WASHINGTON — With Donald Trump present for the first time in months, federal appeals court judges in Washington expressed deep skepticism Tuesday that the former president was immune from prosecution on charges that he plotted to overturn the results of the 2020 election.


The panel of three judges, two of whom were appointed by President Joe Biden, also questioned whether they had jurisdiction to consider the appeal at this point in the case, raising the prospect that Trump’s effort could be dismissed.


During lengthy arguments, the judges repeatedly pressed Trump’s lawyer to defend claims that Trump was shielded from criminal charges for acts that he says fell within his official duties as president. That argument was rejected last month by the lower-court judge overseeing the case against Trump, and the appeals judges suggested through their questions that they, too, were dubious that the Founding Fathers envisioned absolute immunity for presidents after they leave office.


“I think it’s paradoxical to say that his constitutional duty to take care that the laws be faithfully executed allows him to violate criminal law,” said Judge Karen LeCraft Henderson, an appointee of former President George H.W. Bush.

The outcome carries enormous ramifications both for the landmark criminal case against Trump and for the broader, and legally untested, question of whether an ex-president can be prosecuted for acts committed in the White House. It will also likely set the stage for further appeals before the U.S. Supreme Court, which last month declined a request to weigh in but could still get involved later.

A swift decision is crucial for special counsel Jack Smith and his team, who are eager to get the case — now paused pending the appeal — to trial before the November election. But Trump’s lawyers, in addition to seeking to get the case dismissed, are hoping to benefit from a protracted appeals process that could delay the trial well past its scheduled March 4 start date, including until potentially after the election.


Underscoring the importance to both sides, Trump, the 2024 Republican presidential primary front-runner, attended Tuesday’s arguments even though the Iowa caucuses are just one week away and despite the fact that there’s no requirement that defendants appear in person for such proceedings.

In his first court appearance in Washington — one of four cities where he faces criminal prosecutions — since his arraignment in August, Trump sat at the defence table, watching intently and occasionally taking notes and speaking with his lawyers.

He’s already signaling that he could use the appearance to portray himself as the victim of a politicized justice system.
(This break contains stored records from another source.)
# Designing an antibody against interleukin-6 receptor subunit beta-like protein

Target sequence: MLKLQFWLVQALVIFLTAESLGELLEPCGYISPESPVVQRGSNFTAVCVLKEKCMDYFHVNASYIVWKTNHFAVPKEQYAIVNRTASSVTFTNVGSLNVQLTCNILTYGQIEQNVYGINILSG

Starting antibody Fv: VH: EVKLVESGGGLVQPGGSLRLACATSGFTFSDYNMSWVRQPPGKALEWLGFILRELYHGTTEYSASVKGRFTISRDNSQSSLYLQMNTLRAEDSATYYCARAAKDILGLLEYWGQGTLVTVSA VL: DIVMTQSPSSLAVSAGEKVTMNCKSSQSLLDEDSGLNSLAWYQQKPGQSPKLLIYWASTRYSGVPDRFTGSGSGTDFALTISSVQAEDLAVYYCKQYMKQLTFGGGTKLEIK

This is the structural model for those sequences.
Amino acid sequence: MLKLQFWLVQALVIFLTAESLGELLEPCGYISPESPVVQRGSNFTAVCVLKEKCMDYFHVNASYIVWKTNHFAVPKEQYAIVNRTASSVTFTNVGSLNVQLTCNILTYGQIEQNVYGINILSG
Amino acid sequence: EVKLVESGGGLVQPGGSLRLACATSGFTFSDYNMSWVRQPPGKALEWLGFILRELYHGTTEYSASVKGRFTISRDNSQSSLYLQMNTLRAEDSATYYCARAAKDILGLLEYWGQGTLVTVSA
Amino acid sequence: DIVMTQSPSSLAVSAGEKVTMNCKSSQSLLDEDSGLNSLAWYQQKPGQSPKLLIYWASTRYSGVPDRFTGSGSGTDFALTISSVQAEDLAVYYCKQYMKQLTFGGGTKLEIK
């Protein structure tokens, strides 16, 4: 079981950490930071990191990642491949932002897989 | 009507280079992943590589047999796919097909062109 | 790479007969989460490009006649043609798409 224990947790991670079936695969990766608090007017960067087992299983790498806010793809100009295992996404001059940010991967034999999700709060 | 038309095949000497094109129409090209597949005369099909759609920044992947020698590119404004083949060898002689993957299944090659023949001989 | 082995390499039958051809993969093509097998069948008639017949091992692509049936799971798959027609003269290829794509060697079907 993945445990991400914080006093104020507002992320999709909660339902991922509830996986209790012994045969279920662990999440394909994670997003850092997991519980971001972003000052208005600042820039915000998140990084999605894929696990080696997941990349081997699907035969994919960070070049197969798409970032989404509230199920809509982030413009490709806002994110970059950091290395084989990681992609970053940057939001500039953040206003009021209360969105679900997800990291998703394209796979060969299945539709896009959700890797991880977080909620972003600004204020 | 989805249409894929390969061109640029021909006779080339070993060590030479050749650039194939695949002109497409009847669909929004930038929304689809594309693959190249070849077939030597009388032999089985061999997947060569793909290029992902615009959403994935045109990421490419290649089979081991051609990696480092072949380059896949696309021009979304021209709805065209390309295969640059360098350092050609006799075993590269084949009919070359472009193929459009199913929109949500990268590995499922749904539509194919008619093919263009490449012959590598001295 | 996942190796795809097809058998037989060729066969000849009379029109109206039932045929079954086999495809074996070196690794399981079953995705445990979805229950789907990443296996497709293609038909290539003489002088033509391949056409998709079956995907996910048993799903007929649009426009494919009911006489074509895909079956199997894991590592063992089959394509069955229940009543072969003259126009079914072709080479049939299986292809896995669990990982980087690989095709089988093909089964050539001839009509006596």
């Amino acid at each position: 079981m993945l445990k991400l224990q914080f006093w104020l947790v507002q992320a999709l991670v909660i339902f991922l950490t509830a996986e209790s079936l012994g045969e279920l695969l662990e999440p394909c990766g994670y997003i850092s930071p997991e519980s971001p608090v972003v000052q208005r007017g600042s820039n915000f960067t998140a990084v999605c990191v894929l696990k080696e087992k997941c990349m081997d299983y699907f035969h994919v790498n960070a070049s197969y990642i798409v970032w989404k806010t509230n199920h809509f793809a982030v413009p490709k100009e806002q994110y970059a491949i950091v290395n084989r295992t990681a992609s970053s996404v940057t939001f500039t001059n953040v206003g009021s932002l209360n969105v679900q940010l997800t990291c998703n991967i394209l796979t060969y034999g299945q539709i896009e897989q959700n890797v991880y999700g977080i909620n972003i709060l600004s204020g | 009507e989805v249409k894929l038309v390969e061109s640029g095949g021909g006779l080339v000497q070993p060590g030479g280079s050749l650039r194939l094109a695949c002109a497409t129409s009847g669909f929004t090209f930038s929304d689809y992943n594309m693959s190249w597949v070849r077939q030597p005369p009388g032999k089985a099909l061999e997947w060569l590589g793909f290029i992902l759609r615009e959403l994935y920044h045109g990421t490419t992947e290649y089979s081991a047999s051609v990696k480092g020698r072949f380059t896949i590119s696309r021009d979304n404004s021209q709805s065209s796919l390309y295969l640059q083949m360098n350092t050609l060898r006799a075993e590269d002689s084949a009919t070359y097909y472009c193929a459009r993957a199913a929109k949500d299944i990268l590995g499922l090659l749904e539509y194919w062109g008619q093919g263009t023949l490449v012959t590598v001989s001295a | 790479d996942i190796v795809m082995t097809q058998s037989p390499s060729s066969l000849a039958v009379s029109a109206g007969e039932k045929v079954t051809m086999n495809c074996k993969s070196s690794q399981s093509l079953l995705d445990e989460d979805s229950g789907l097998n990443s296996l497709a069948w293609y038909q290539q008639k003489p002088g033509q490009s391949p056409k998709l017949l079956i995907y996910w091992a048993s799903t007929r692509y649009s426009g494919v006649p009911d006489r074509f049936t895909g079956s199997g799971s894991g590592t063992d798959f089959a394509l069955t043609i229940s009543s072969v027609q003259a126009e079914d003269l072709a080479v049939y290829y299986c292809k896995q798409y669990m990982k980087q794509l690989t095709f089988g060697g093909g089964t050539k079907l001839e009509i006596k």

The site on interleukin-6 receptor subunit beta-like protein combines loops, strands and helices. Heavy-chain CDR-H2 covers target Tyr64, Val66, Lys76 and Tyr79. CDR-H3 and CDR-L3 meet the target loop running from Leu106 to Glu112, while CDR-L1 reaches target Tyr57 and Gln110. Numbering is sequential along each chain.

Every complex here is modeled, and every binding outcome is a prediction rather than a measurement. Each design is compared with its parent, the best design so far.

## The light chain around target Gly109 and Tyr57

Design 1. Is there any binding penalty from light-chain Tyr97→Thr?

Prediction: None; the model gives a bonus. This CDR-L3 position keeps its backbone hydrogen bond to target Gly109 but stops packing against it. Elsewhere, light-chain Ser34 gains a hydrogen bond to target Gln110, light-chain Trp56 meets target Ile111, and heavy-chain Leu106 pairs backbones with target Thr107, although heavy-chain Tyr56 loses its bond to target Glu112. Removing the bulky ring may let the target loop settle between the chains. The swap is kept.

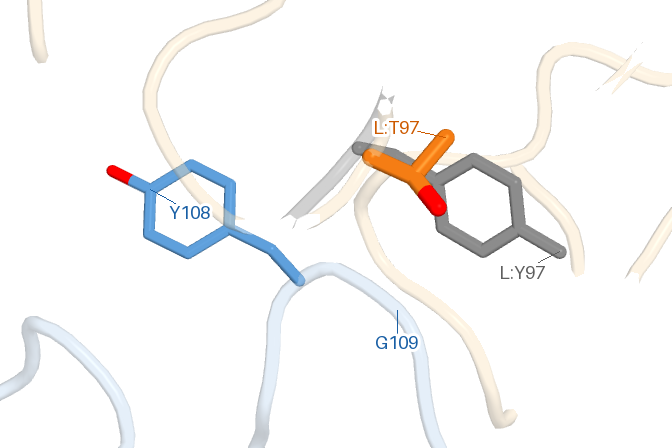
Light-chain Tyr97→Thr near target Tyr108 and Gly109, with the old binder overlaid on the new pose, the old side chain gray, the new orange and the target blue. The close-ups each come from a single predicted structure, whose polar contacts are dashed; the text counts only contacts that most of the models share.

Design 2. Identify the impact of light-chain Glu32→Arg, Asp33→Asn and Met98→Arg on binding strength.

Though there’s no evidence Biden has had any influence on the case, Trump’s argument could resonate with Republican voters in Iowa as they prepare to launch the presidential nomination process.


After the arguments, Trump spoke to reporters at The Waldorf-Astoria hotel, which used to be the Trump International Hotel, calling it “a very momentous day.” He insisted he did nothing wrong and claimed he was being prosecuted for political reasons.

“A president has to have immunity,” he said.

Former presidents enjoy broad immunity from lawsuits for actions taken as part of their official White House duties. But because no former president before Trump has ever been indicted, courts have never before addressed whether that protection extends to criminal prosecution.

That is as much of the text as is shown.